*Problem details*: An identical copy of all the entries is the required result.

◇ ◇ ◇

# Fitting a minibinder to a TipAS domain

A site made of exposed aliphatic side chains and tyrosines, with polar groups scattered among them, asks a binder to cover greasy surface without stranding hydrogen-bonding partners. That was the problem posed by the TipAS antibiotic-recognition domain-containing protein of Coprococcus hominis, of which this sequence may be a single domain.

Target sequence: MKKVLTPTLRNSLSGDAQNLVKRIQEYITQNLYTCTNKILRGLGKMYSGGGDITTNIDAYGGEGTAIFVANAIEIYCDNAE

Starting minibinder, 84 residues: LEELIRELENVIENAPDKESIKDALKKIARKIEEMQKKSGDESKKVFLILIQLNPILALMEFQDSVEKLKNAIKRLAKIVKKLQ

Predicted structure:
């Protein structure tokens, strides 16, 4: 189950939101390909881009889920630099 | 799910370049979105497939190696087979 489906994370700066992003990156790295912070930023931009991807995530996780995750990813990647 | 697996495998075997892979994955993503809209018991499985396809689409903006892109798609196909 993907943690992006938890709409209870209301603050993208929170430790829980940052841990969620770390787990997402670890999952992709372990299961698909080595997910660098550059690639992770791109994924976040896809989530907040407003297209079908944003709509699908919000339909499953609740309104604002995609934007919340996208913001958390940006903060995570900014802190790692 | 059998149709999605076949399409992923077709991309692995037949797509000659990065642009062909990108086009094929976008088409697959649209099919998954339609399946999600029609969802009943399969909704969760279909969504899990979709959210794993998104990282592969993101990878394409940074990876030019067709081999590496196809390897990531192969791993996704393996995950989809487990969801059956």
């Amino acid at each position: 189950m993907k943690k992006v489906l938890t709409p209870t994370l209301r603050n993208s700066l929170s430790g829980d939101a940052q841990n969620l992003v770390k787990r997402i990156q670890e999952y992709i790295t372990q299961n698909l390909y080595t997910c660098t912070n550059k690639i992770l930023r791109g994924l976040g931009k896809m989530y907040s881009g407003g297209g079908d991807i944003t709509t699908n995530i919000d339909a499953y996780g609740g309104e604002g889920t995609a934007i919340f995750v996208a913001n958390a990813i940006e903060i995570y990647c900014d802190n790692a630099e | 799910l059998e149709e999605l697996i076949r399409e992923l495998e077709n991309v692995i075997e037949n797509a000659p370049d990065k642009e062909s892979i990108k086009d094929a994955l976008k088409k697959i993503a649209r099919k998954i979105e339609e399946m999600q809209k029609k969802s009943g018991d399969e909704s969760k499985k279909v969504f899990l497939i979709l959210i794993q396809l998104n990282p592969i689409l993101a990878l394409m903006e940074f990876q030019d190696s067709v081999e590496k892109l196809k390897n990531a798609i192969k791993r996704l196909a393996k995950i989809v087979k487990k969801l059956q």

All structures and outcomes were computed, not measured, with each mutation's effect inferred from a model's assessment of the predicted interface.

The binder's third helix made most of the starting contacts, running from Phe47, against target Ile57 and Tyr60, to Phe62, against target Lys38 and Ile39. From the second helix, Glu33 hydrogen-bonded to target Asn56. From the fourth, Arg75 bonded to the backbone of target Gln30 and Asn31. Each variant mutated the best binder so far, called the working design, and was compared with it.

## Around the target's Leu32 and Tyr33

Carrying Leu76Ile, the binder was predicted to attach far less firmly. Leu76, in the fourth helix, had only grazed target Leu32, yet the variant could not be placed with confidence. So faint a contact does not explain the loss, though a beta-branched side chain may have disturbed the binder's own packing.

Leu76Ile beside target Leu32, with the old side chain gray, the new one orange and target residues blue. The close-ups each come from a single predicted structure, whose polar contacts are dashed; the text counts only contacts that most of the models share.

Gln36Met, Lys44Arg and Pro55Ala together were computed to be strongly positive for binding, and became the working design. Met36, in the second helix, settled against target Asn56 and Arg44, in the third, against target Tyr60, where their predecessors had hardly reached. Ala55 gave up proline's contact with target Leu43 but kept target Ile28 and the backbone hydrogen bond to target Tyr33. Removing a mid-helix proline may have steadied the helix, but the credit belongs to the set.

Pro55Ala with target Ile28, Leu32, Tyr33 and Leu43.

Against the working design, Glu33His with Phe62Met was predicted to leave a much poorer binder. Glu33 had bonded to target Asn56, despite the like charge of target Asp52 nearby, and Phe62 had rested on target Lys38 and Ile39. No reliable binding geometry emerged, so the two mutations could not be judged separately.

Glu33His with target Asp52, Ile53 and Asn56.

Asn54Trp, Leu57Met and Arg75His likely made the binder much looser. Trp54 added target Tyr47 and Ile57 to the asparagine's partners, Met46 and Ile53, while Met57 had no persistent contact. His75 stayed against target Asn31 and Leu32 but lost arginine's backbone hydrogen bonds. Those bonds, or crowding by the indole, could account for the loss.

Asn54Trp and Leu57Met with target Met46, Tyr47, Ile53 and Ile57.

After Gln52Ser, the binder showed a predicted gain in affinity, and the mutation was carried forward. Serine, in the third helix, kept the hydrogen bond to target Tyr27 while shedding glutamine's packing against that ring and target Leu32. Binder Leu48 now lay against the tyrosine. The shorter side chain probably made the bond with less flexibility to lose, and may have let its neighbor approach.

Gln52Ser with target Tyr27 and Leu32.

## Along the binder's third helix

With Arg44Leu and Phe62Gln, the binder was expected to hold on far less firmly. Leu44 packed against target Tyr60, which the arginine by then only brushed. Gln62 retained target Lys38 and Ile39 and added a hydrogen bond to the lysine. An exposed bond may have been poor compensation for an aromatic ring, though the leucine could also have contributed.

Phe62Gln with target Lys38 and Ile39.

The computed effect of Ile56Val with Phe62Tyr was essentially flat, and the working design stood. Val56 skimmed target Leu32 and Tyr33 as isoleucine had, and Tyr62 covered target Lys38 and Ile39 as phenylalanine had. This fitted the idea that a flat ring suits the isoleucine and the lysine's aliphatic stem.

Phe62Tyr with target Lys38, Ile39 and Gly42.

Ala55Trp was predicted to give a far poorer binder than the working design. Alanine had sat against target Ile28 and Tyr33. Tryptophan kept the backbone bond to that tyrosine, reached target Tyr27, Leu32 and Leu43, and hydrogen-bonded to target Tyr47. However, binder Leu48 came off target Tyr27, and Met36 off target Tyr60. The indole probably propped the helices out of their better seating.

◇ ◇ ◇

*Result for this exercise*:
# Fitting a minibinder to a TipAS domain

A site made of exposed aliphatic side chains and tyrosines, with polar groups scattered among them, asks a binder to cover greasy surface without stranding hydrogen-bonding partners. That was the problem posed by the TipAS antibiotic-recognition domain-containing protein of Coprococcus hominis, of which this sequence may be a single domain.

Target sequence: MKKVLTPTLRNSLSGDAQNLVKRIQEYITQNLYTCTNKILRGLGKMYSGGGDITTNIDAYGGEGTAIFVANAIEIYCDNAE

Starting minibinder, 84 residues: LEELIRELENVIENAPDKESIKDALKKIARKIEEMQKKSGDESKKVFLILIQLNPILALMEFQDSVEKLKNAIKRLAKIVKKLQ

Predicted structure:
């Protein structure tokens, strides 16, 4: 189950939101390909881009889920630099 | 799910370049979105497939190696087979 489906994370700066992003990156790295912070930023931009991807995530996780995750990813990647 | 697996495998075997892979994955993503809209018991499985396809689409903006892109798609196909 993907943690992006938890709409209870209301603050993208929170430790829980940052841990969620770390787990997402670890999952992709372990299961698909080595997910660098550059690639992770791109994924976040896809989530907040407003297209079908944003709509699908919000339909499953609740309104604002995609934007919340996208913001958390940006903060995570900014802190790692 | 059998149709999605076949399409992923077709991309692995037949797509000659990065642009062909990108086009094929976008088409697959649209099919998954339609399946999600029609969802009943399969909704969760279909969504899990979709959210794993998104990282592969993101990878394409940074990876030019067709081999590496196809390897990531192969791993996704393996995950989809487990969801059956």
């Amino acid at each position: 189950m993907k943690k992006v489906l938890t709409p209870t994370l209301r603050n993208s700066l929170s430790g829980d939101a940052q841990n969620l992003v770390k787990r997402i990156q670890e999952y992709i790295t372990q299961n698909l390909y080595t997910c660098t912070n550059k690639i992770l930023r791109g994924l976040g931009k896809m989530y907040s881009g407003g297209g079908d991807i944003t709509t699908n995530i919000d339909a499953y996780g609740g309104e604002g889920t995609a934007i919340f995750v996208a913001n958390a990813i940006e903060i995570y990647c900014d802190n790692a630099e | 799910l059998e149709e999605l697996i076949r399409e992923l495998e077709n991309v692995i075997e037949n797509a000659p370049d990065k642009e062909s892979i990108k086009d094929a994955l976008k088409k697959i993503a649209r099919k998954i979105e339609e399946m999600q809209k029609k969802s009943g018991d399969e909704s969760k499985k279909v969504f899990l497939i979709l959210i794993q396809l998104n990282p592969i689409l993101a990878l394409m903006e940074f990876q030019d190696s067709v081999e590496k892109l196809k390897n990531a798609i192969k791993r996704l196909a393996k995950i989809v087979k487990k969801l059956q």

All structures and outcomes were computed, not measured, with each mutation's effect inferred from a model's assessment of the predicted interface.

The binder's third helix made most of the starting contacts, running from Phe47, against target Ile57 and Tyr60, to Phe62, against target Lys38 and Ile39. From the second helix, Glu33 hydrogen-bonded to target Asn56. From the fourth, Arg75 bonded to the backbone of target Gln30 and Asn31. Each variant mutated the best binder so far, called the working design, and was compared with it.

## Around the target's Leu32 and Tyr33

Carrying Leu76Ile, the binder was predicted to attach far less firmly. Leu76, in the fourth helix, had only grazed target Leu32, yet the variant could not be placed with confidence. So faint a contact does not explain the loss, though a beta-branched side chain may have disturbed the binder's own packing.

Leu76Ile beside target Leu32, with the old side chain gray, the new one orange and target residues blue. The close-ups each come from a single predicted structure, whose polar contacts are dashed; the text counts only contacts that most of the models share.

Gln36Met, Lys44Arg and Pro55Ala together were computed to be strongly positive for binding, and became the working design. Met36, in the second helix, settled against target Asn56 and Arg44, in the third, against target Tyr60, where their predecessors had hardly reached. Ala55 gave up proline's contact with target Leu43 but kept target Ile28 and the backbone hydrogen bond to target Tyr33. Removing a mid-helix proline may have steadied the helix, but the credit belongs to the set.

Pro55Ala with target Ile28, Leu32, Tyr33 and Leu43.

Against the working design, Glu33His with Phe62Met was predicted to leave a much poorer binder. Glu33 had bonded to target Asn56, despite the like charge of target Asp52 nearby, and Phe62 had rested on target Lys38 and Ile39. No reliable binding geometry emerged, so the two mutations could not be judged separately.

Glu33His with target Asp52, Ile53 and Asn56.

Asn54Trp, Leu57Met and Arg75His likely made the binder much looser. Trp54 added target Tyr47 and Ile57 to the asparagine's partners, Met46 and Ile53, while Met57 had no persistent contact. His75 stayed against target Asn31 and Leu32 but lost arginine's backbone hydrogen bonds. Those bonds, or crowding by the indole, could account for the loss.

Asn54Trp and Leu57Met with target Met46, Tyr47, Ile53 and Ile57.

After Gln52Ser, the binder showed a predicted gain in affinity, and the mutation was carried forward. Serine, in the third helix, kept the hydrogen bond to target Tyr27 while shedding glutamine's packing against that ring and target Leu32. Binder Leu48 now lay against the tyrosine. The shorter side chain probably made the bond with less flexibility to lose, and may have let its neighbor approach.

Gln52Ser with target Tyr27 and Leu32.

## Along the binder's third helix

With Arg44Leu and Phe62Gln, the binder was expected to hold on far less firmly. Leu44 packed against target Tyr60, which the arginine by then only brushed. Gln62 retained target Lys38 and Ile39 and added a hydrogen bond to the lysine. An exposed bond may have been poor compensation for an aromatic ring, though the leucine could also have contributed.

Phe62Gln with target Lys38 and Ile39.

The computed effect of Ile56Val with Phe62Tyr was essentially flat, and the working design stood. Val56 skimmed target Leu32 and Tyr33 as isoleucine had, and Tyr62 covered target Lys38 and Ile39 as phenylalanine had. This fitted the idea that a flat ring suits the isoleucine and the lysine's aliphatic stem.

Phe62Tyr with target Lys38, Ile39 and Gly42.

Ala55Trp was predicted to give a far poorer binder than the working design. Alanine had sat against target Ile28 and Tyr33. Tryptophan kept the backbone bond to that tyrosine, reached target Tyr27, Leu32 and Leu43, and hydrogen-bonded to target Tyr47. However, binder Leu48 came off target Tyr27, and Met36 off target Tyr60. The indole probably propped the helices out of their better seating.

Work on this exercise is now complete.